When the Los Angeles–based firm renovated the lobby of the 1959 La Kretz Botany Building, architects discovered Williams’s hand-drawn design for a never-installed mosaic with a leaf motif. “We had no information on what colors he wanted, or the type of glass tile,” explains designer Lois Lee. “That was our homework.” The team researched other Williams projects and even had lunch at his Beverly Hills Hotel, pulling color ideas from the banana-leaf wallpaper. From there, “I created a grid and laid out every ¾-inch tile, eyedropping different colors into each square to see what would look best,” says Lee.
A 285-square-foot mosaic in the lobby (top) of La Kretz Botany Building brought life to a never-executed scheme (above) by Paul Williams. Image courtesy CO Architects, click to enlarge.

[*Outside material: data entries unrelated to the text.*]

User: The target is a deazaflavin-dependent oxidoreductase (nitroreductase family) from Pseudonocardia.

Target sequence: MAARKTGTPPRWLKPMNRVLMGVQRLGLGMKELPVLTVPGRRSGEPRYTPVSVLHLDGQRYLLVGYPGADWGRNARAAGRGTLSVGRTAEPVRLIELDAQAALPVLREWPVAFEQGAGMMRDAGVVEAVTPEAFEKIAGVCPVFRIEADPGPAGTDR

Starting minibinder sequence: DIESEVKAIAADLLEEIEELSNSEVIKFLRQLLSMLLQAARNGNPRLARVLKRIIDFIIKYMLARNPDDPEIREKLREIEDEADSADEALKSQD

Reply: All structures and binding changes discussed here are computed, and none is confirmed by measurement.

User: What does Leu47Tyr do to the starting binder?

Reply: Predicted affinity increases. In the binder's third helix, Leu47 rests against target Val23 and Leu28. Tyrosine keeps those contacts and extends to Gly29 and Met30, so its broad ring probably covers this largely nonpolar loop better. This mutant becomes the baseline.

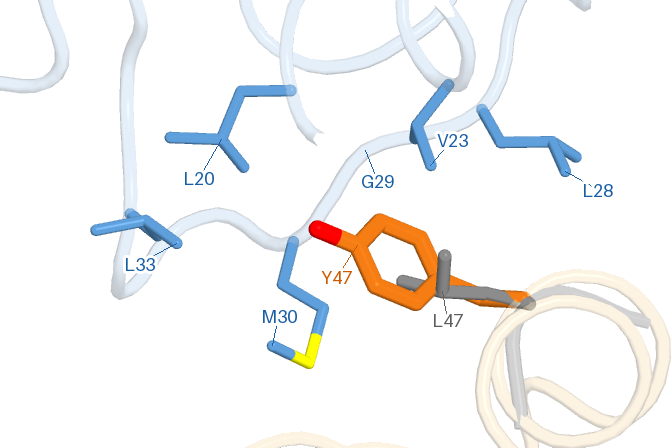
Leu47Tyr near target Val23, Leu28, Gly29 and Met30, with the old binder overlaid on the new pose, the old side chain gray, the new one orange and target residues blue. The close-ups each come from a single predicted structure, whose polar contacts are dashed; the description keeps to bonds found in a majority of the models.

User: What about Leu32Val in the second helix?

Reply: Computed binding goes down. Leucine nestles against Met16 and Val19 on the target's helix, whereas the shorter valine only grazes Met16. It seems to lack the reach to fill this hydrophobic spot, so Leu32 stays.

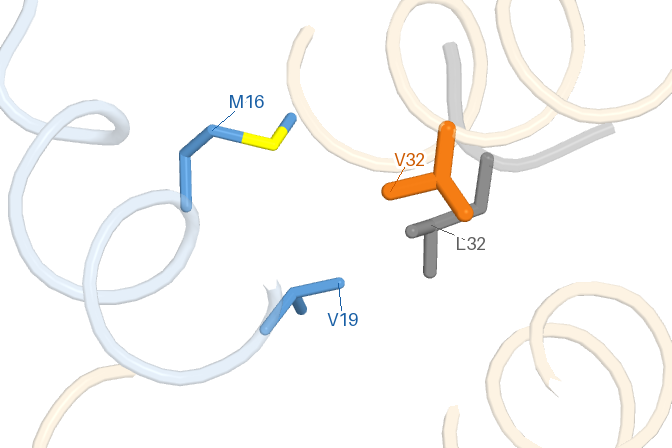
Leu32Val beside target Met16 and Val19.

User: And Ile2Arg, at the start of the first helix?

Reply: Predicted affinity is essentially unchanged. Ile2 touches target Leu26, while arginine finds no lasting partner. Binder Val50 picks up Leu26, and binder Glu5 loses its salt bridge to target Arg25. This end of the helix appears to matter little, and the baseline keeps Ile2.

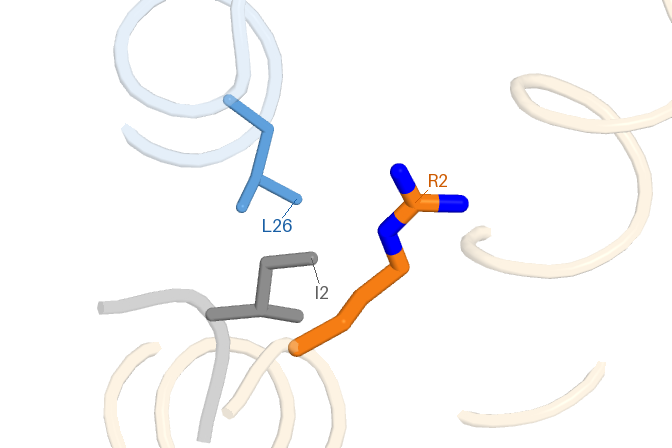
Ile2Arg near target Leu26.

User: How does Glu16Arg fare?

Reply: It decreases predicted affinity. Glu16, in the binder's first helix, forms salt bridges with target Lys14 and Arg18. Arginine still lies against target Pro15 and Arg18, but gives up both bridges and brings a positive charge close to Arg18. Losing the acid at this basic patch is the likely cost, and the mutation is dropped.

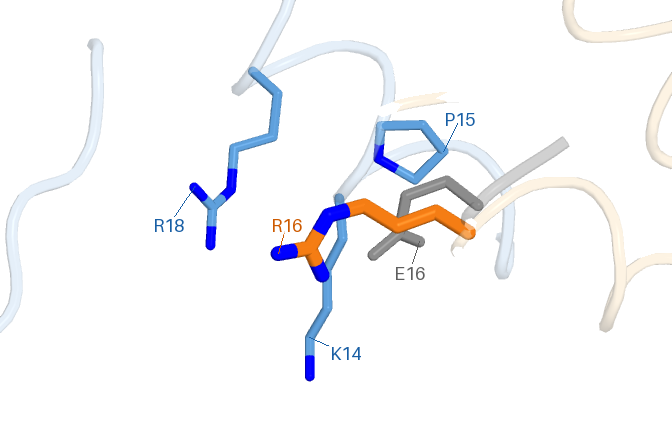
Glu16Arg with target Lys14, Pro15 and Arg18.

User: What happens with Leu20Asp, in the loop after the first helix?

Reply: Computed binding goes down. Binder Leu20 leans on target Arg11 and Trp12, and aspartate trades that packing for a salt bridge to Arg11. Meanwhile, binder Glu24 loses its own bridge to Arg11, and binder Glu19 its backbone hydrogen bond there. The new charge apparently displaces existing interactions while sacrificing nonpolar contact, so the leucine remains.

A new bronze plaque near the mosaic explains Williams’s legacy, allowing passersby “to learn about a Black architect by just walking through the space,” says architect Rachel J. Bascombe, who is working on the renovation of another Williams building on campus. “In the SoCal chapter of the National Organization of Minority Architects,” she adds, “we have a saying: ‘You can’t be what you can’t see.’ ” Making Williams’s work more accessible to a new generation illuminates an important part of California’s design history.